1. Adanya infeksi primer digambarkan dengan nodul terkalsifikasi pada bagian perifer paru dengan kalsifikasi dari limfe nodus hilus (pembesaran kelenjar nilus)
2. Sedangkan proses reaktifasi TB akan memberikan gambaran :
 Nekrosis, paratrakeal, mediastinum, atelektasis, konsolidasi,  Cavitasi (terutama tampak pada foto posisi apical lordotik), Fibrosis dan retraksi region hilus, Bronchopneumoni, Infiltrate interstitia,Pola milier, Gambaran ini merupakan gambaran dari TB primer lanjut
3. TB pleurisy, memberikan gambaran efusi pleura yang biasanya terjadi secara massif
4. Aktivitas dari kuman TB tidak bisa hanya ditegakkan hanya dengan 1 kali pemeriksaan rontgen dada, tapi harus dilakukan serial rontgen dada.
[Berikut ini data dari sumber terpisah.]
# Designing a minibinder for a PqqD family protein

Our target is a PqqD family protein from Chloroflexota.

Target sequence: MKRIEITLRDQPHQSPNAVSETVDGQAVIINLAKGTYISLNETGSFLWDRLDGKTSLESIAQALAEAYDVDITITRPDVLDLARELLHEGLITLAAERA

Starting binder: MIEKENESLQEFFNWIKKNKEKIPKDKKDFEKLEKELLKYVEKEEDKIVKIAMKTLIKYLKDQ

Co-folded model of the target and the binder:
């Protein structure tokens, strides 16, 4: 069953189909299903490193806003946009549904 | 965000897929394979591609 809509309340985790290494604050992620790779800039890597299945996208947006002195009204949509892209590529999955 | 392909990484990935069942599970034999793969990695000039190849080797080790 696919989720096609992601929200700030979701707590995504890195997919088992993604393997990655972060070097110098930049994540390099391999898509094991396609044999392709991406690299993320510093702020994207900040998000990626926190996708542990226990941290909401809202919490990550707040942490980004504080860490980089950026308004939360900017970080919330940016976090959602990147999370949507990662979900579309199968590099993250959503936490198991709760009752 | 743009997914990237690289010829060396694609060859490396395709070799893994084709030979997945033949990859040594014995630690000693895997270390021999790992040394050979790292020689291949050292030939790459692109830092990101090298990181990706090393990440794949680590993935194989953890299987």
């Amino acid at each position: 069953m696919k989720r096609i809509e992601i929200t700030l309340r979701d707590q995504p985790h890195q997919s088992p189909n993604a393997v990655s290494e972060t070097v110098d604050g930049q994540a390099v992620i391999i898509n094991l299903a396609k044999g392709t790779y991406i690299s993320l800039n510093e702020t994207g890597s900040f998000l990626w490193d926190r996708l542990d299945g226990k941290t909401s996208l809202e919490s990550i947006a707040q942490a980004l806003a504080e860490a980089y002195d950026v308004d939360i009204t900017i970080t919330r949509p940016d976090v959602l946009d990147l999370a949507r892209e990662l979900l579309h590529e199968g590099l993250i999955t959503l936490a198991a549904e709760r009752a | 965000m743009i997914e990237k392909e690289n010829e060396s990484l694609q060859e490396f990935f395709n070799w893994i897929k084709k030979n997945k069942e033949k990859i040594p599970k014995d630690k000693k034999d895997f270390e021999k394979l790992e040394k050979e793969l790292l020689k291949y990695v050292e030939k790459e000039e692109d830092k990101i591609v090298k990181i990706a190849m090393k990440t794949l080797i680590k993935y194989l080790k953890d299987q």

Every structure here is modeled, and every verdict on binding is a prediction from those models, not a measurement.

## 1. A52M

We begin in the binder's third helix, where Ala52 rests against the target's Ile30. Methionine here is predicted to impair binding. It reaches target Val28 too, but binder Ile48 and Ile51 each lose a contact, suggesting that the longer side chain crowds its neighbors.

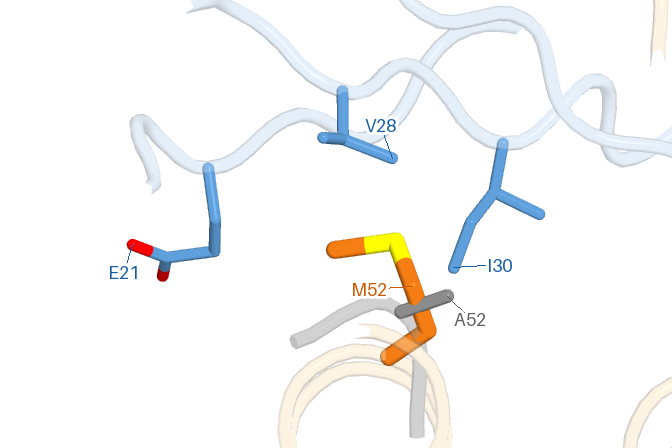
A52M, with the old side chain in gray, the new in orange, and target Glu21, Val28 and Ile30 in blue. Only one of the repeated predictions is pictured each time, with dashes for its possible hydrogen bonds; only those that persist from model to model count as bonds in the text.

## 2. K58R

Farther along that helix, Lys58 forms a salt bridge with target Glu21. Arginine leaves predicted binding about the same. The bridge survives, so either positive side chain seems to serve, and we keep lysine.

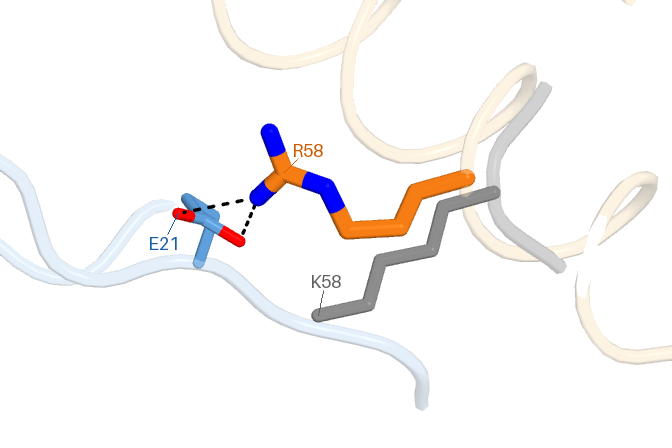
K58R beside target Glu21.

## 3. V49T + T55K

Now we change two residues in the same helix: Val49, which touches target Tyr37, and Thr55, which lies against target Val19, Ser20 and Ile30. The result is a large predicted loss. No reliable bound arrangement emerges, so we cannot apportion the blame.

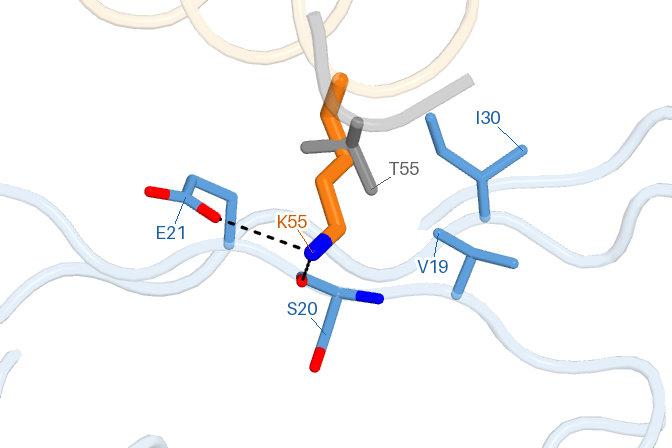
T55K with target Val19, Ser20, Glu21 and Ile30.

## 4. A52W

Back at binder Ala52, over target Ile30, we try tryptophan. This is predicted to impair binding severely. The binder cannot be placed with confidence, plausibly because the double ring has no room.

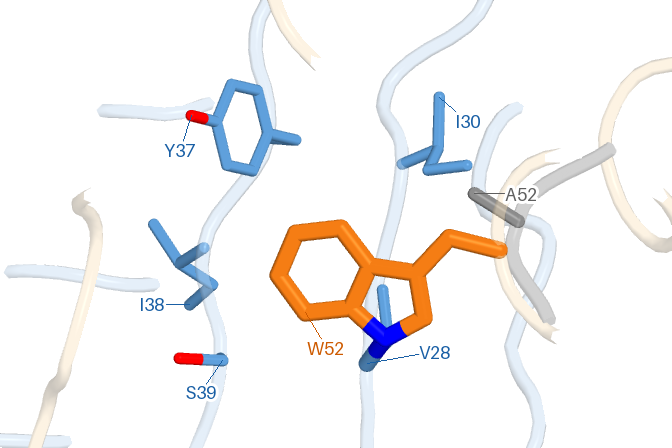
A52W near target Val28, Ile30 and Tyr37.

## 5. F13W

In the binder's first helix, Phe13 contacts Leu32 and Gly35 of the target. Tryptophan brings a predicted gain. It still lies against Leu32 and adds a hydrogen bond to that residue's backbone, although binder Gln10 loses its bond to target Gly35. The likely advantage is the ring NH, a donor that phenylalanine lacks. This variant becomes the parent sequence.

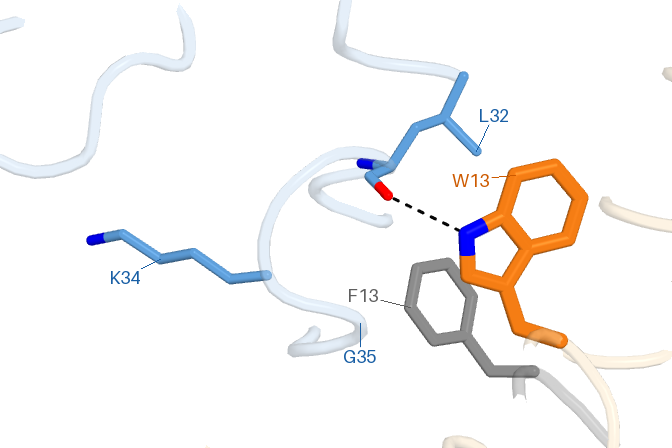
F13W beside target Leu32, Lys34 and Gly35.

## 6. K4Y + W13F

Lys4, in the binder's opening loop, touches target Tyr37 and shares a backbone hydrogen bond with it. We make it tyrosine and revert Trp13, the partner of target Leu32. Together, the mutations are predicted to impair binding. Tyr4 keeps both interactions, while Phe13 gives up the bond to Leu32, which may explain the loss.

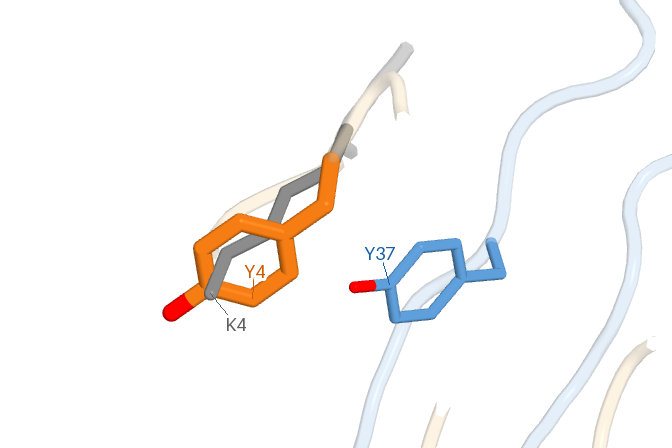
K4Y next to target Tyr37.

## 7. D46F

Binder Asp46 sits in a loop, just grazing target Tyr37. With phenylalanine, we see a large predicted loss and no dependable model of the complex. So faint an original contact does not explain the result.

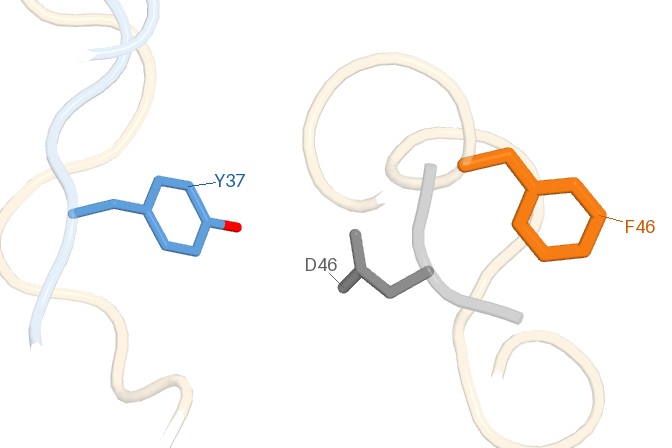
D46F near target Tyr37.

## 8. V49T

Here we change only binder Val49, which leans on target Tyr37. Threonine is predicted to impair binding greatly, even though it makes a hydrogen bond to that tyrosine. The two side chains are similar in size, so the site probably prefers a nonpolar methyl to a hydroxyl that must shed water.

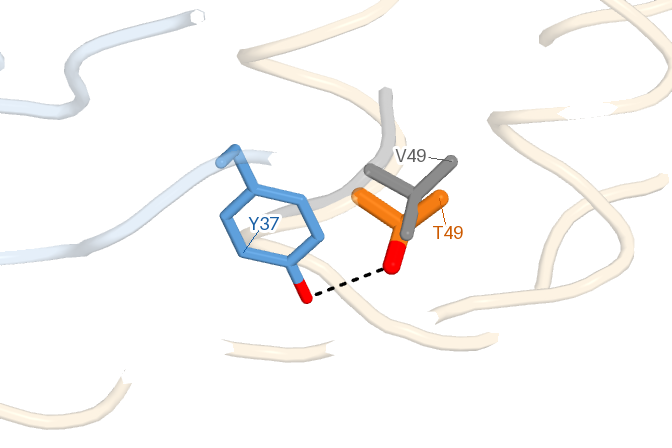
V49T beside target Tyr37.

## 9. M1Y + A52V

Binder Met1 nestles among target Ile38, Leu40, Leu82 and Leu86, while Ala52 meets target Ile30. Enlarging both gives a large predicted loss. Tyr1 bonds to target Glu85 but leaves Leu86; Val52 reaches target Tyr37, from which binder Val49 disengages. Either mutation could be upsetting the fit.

Tidak hanya melihat apakah penyakit tersebut dalam proses progesi atau regresi.
- Pemeriksaan Bakteriologi
Pemeriksaan bakteriologi untuk menemukan kuman tuberkulosis mempunyai
arti yang sangat penting dalam menegakkan diagnosa. Bahannya dapat berasal dari dahak, cairan pleura, liquor cerebrospinal, bilasan bronkus, bilasan lambung, kurasan, namun memerlukan waktu cukup lama. Serodiagnosis, beberapa diantaranya dengan
1. Pemeriksaan BACTEC
Merupakan pemeriksaan teknik yang lebih terbaru yang dapat mengidentifikasi kuman tuberkulosis secara lebih cepat. Metode yang digunakan adalah metode radiometrik. M. Tuberkulosis metabolisme asam lemak yang kemudian menghasilkan CO2 yang akan dideteksi growth indexnya oleh mesin ini.
2. Pemeriksaan PCR (Polymerase Chain Reaction)
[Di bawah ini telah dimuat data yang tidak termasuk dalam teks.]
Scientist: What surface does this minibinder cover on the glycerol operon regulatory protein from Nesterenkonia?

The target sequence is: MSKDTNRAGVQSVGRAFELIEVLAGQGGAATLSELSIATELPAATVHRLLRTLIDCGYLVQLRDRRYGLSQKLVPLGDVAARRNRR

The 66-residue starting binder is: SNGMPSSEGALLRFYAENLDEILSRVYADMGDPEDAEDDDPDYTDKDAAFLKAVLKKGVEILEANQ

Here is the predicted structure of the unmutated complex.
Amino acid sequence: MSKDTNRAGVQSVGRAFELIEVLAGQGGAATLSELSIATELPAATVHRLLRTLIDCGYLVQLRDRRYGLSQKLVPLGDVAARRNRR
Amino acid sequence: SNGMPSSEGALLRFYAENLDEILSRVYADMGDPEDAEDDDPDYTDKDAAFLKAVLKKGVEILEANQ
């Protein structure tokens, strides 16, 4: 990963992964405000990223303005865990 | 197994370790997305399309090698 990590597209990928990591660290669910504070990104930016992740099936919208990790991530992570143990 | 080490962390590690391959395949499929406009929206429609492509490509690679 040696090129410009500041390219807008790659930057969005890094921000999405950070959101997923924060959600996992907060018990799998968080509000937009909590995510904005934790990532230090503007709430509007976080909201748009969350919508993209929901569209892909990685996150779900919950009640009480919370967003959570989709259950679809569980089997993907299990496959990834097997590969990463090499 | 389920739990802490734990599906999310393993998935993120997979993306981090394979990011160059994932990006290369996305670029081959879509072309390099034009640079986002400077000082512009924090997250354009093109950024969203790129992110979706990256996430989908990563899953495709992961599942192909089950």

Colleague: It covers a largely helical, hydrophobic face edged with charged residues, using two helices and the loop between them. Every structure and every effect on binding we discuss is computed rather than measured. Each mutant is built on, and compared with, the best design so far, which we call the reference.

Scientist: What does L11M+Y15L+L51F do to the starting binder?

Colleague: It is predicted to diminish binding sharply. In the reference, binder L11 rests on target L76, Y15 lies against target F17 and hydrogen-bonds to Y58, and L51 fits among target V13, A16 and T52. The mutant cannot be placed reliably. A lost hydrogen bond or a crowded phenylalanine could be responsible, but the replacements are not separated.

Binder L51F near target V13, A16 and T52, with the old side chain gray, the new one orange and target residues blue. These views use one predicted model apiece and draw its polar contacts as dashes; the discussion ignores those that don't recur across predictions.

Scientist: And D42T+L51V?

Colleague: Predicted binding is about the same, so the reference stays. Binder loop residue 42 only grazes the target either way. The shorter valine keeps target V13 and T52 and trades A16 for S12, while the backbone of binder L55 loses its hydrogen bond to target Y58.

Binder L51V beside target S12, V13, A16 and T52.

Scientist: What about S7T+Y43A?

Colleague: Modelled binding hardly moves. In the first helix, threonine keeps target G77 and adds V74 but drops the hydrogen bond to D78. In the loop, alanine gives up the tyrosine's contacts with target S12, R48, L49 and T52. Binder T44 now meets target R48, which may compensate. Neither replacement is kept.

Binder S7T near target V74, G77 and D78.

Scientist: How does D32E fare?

Pemeriksaan ini adalah teknologi canggih yang dapat mendeteksi DNA,termasuk DNA M. Tuberkulosis. Salah satu masalah dalam pelaksanaan teknik ini adalah kemungkinan kontaminasi. Hasil pemeriksaan PCR dapat membantu untuk menegakkan diagnosis sepanjang pemeriksaan tersebut dikerjakan dengan cara benar dan sesuai dengan standar internasional.
- Pemeriksaan Serologi
a. Enzym Linked Immunsorbent Assay (ELISA)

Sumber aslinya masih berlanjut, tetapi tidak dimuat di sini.